La pureté et le bon goût du style Louis XIV et Louis XV, alliés à la sobriété des formes, se retrouvent dans toutes ses productions. A part les premiers débuts de la fabrication, qui se ressentent de la présence d'ouvriers nivernais, ces faïences sont faciles à distinguer des autres: 1° par leurs formes; 2° par leur décor; 3° par la pureté et l'éclat de leur émail et de leurs couleurs.
La forme des assiettes et des plats (fig. 6, B et C), de même que les figures 22, 24, 28 à 30, et 23 à 27, donnent une idée suffisante de ces formes et de leur décor pour qu'il soit superflu de les décrire.
Le style rayonnant, caractérisant la seconde époque des faïences de Rouen, date de 1710; il s'est continué d'une manière suivie jusqu'en 1760.
Sur un émail d'une blancheur irréprochable se détache en bleu pur et profond de fines et ravissantes dentelles (fig. 23, 24 et 27), qui firent la vogue si méritée de ce centre céramique de premier ordre.

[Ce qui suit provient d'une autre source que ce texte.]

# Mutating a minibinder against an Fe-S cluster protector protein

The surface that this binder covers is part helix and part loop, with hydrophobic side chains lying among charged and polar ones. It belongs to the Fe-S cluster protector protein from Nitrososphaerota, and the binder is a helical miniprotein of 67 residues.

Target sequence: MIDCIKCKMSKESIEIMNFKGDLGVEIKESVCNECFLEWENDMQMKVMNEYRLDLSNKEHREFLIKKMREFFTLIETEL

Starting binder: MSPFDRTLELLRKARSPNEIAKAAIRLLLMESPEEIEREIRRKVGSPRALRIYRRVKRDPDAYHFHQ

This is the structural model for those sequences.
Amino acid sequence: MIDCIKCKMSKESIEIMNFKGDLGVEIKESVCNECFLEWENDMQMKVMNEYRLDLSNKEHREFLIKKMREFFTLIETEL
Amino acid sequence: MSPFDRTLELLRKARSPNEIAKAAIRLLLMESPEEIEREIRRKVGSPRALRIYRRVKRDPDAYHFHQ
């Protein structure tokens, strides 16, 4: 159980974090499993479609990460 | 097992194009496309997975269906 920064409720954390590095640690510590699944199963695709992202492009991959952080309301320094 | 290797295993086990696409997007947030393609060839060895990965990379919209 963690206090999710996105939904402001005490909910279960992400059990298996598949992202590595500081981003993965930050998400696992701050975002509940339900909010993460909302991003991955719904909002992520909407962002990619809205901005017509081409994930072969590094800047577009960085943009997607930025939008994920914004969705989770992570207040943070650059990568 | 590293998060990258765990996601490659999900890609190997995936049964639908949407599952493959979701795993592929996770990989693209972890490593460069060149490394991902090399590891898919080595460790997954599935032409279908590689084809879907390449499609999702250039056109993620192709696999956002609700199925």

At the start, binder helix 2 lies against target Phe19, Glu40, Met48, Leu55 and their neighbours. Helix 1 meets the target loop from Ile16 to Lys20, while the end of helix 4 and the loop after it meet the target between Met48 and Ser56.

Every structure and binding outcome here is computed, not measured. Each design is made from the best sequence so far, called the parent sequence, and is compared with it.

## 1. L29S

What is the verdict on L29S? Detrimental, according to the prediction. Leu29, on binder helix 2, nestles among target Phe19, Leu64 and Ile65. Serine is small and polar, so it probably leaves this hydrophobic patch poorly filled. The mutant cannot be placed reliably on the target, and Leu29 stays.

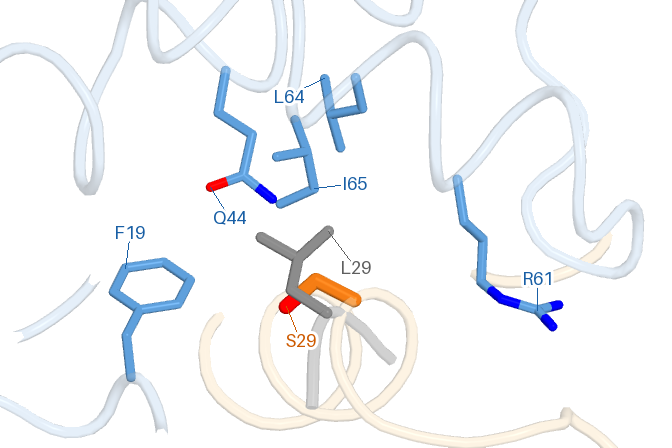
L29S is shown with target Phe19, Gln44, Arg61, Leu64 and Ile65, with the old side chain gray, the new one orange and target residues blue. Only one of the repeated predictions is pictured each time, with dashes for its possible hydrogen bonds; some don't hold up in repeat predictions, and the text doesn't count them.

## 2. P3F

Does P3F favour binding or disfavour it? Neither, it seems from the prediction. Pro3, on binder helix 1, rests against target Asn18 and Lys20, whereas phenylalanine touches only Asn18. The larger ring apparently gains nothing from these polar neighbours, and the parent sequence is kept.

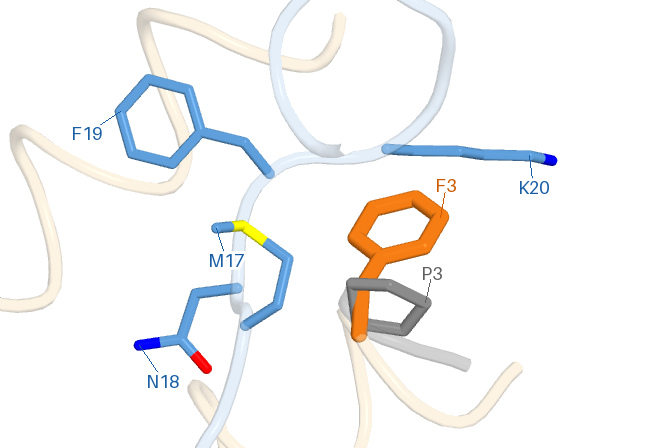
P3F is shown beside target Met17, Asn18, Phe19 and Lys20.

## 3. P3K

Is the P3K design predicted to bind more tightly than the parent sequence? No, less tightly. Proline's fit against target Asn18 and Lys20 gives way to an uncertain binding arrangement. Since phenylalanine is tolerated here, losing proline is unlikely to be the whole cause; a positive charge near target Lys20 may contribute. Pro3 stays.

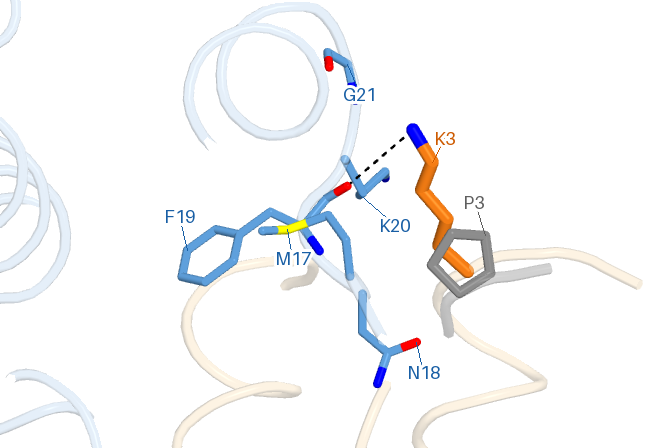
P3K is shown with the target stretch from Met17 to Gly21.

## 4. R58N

Fondé, vers 1644, par Nicolas Poirel, sieur de Grandval, celui-ci céda l'exploitation et son privilège de cinquante années à Edme Poterat, de Saint-Étienne, qui, s'entourant d'ouvriers nivernais, commença la vogue de cette usine dans laquelle Louis Poterat devait s'illustrer par son décor style rayonnant. Si les premiers débuts rappellent le décor nivernais, Louis Poterat, secouant le joug imitateur, inculqua à la fabrication rouennaise un type tout particulier qui lui fut propre, en inventant le décor dentelle monochrome (fig. 23 et 24), qu'il rehaussa également de rouge, et auquel il ajouta, par la suite, comme couleurs polychromes, le jaune, le rouge et le vert (fig. 26 et 27).
Fig. 25.
Fig. 26.
Les pièces dites en jaune ocre (fig. 29), marquent l'apogée de la fabrication.
Fig. 27.
La troisième époque, datant de 1728, se ressent du goût du moment; elle se révèle par l'emploi des décors chinois, dans lequel excella un artiste peintre du nom de Guillibaud. Ses bordures quadrillées, ses pagodes et ses personnages chinois (fig. 28), ainsi que ses bleus lapis et ses fonds laqués, offrant une réminiscence des faïences persanes, en font foi, de même que les pièces à personnages, représentant des fêtes galantes ou champêtres.
Fig. 28.
Le troisième type, qui déjà fait pressentir la décadence des fabriques rouennaises, date de 1755; il se trouve caractérisé par toute la série des faïences dites à la corne (fig. 31); celles représentant des carquois et trophées (fig. 30), les fleurs détachées, qui eurent pour plus habiles interprètes les Dieul, les Gardin, les Mouchard, les Lecerf, etc.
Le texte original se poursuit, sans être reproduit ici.